__Given entries__
[Start of section]

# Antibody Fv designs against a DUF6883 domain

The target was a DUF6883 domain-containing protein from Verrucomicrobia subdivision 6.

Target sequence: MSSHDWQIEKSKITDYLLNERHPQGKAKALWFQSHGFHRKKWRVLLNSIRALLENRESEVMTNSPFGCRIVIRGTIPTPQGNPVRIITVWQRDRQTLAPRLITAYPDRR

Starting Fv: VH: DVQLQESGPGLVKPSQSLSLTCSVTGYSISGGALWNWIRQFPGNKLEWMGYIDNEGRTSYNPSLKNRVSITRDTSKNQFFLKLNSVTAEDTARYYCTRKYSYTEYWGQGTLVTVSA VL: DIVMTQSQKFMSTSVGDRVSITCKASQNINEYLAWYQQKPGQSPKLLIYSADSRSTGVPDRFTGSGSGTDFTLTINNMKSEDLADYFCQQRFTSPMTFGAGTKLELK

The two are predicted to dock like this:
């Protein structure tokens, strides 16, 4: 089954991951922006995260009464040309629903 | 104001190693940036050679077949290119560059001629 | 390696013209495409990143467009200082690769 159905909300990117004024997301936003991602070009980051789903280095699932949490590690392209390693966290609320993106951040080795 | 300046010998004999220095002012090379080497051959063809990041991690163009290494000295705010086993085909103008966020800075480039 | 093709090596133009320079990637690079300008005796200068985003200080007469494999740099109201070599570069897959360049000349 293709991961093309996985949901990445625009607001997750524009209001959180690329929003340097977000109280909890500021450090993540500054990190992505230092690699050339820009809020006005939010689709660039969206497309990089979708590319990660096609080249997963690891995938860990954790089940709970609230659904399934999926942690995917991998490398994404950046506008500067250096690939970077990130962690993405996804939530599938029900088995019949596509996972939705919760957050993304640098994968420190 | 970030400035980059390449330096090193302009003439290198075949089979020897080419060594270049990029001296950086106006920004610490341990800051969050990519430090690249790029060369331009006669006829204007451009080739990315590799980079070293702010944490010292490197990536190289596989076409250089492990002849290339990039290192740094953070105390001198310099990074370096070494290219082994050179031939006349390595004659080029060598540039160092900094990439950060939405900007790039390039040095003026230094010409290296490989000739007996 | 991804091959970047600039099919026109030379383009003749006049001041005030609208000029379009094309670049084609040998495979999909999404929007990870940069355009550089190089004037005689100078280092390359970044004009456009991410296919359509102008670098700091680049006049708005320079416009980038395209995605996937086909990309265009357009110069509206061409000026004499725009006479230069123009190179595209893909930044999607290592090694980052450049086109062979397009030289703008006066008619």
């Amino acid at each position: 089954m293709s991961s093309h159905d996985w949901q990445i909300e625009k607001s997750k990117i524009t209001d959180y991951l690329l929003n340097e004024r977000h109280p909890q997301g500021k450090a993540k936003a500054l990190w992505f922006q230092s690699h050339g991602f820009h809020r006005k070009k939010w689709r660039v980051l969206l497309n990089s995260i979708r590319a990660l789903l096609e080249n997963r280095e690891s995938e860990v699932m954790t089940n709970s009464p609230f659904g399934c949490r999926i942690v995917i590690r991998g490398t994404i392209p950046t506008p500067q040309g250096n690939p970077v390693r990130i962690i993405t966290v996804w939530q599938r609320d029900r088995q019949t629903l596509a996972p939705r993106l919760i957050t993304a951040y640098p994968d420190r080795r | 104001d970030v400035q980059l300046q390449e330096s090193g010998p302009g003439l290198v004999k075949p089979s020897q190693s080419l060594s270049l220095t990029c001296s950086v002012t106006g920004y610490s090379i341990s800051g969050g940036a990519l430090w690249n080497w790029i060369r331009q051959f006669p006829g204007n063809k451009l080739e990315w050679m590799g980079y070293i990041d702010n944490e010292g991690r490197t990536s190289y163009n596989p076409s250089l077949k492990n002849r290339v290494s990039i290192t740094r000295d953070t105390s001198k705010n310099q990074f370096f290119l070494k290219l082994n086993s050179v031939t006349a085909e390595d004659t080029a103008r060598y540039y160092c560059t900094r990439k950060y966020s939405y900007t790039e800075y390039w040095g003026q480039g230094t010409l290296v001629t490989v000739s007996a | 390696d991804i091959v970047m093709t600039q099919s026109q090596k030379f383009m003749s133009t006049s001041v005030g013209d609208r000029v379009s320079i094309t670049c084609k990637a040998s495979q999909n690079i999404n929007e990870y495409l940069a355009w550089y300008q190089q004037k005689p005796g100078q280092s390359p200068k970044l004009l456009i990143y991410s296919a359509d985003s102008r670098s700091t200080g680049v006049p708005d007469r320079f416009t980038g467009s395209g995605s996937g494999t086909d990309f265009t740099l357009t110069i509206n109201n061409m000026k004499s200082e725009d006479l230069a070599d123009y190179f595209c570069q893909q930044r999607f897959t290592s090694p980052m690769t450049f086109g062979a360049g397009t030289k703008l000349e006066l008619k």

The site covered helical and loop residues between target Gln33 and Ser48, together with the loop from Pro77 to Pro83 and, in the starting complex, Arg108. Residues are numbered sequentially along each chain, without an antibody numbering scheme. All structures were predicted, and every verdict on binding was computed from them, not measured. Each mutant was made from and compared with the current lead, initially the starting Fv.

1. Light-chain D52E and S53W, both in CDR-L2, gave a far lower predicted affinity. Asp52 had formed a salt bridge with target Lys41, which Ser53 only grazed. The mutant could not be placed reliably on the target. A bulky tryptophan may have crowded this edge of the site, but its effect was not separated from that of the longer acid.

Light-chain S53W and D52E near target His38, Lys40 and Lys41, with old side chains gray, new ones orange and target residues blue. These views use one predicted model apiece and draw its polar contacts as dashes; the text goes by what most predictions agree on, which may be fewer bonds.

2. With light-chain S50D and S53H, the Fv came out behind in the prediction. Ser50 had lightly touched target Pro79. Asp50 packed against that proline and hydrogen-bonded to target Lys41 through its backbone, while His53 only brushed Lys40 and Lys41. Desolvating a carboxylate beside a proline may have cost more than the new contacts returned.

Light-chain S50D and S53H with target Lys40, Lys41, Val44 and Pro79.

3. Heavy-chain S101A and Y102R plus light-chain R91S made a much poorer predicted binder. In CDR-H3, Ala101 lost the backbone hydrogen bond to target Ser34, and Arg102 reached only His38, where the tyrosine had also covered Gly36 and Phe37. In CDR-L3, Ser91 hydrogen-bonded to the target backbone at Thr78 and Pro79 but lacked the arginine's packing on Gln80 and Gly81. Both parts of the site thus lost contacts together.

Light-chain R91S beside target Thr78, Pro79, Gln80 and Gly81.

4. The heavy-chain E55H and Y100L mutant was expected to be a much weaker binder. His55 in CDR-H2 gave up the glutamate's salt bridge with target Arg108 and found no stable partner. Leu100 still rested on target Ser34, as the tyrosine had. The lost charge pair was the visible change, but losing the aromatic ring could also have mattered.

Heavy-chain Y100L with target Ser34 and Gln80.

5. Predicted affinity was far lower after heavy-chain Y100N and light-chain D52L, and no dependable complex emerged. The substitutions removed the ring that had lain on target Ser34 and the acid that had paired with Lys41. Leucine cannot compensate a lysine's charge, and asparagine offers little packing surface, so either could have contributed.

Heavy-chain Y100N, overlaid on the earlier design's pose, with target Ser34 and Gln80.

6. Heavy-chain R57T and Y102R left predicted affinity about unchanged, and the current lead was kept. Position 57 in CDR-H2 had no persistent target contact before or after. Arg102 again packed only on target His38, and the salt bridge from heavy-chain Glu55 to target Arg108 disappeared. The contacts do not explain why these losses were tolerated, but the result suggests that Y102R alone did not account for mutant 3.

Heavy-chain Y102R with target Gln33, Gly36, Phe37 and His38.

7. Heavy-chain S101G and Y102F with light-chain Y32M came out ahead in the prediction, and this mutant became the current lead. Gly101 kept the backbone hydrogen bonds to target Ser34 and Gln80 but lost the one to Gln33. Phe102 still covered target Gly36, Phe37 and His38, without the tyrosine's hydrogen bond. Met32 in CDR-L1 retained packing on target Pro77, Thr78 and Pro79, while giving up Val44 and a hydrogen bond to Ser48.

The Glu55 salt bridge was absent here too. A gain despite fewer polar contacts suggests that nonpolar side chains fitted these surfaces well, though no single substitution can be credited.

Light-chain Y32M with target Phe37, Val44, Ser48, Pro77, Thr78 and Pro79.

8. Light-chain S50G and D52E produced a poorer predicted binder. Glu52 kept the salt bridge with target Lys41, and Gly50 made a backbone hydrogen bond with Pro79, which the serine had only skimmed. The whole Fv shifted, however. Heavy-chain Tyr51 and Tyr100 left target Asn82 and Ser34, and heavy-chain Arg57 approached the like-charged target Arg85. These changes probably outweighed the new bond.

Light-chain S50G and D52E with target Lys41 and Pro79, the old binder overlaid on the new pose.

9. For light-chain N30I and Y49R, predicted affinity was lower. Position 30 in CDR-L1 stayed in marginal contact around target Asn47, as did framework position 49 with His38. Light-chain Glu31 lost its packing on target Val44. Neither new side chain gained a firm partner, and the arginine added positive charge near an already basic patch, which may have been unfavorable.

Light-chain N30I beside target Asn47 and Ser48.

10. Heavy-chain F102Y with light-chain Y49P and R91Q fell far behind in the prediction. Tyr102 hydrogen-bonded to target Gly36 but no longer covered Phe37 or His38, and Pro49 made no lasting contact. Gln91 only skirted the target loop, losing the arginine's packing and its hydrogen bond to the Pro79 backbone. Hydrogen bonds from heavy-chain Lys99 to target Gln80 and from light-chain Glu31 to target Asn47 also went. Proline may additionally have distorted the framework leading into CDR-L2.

[End of section]

__Problem statement__
Output only the lines from the one holding "Light-chain S50G and D52E with" through the last line above, exactly as they appear.

__Solution to this exercise__
Light-chain S50G and D52E with target Lys41 and Pro79, the old binder overlaid on the new pose.

9. For light-chain N30I and Y49R, predicted affinity was lower. Position 30 in CDR-L1 stayed in marginal contact around target Asn47, as did framework position 49 with His38. Light-chain Glu31 lost its packing on target Val44. Neither new side chain gained a firm partner, and the arginine added positive charge near an already basic patch, which may have been unfavorable.

Light-chain N30I beside target Asn47 and Ser48.

10. Heavy-chain F102Y with light-chain Y49P and R91Q fell far behind in the prediction. Tyr102 hydrogen-bonded to target Gly36 but no longer covered Phe37 or His38, and Pro49 made no lasting contact. Gln91 only skirted the target loop, losing the arginine's packing and its hydrogen bond to the Pro79 backbone. Hydrogen bonds from heavy-chain Lys99 to target Gln80 and from light-chain Glu31 to target Asn47 also went. Proline may additionally have distorted the framework leading into CDR-L2.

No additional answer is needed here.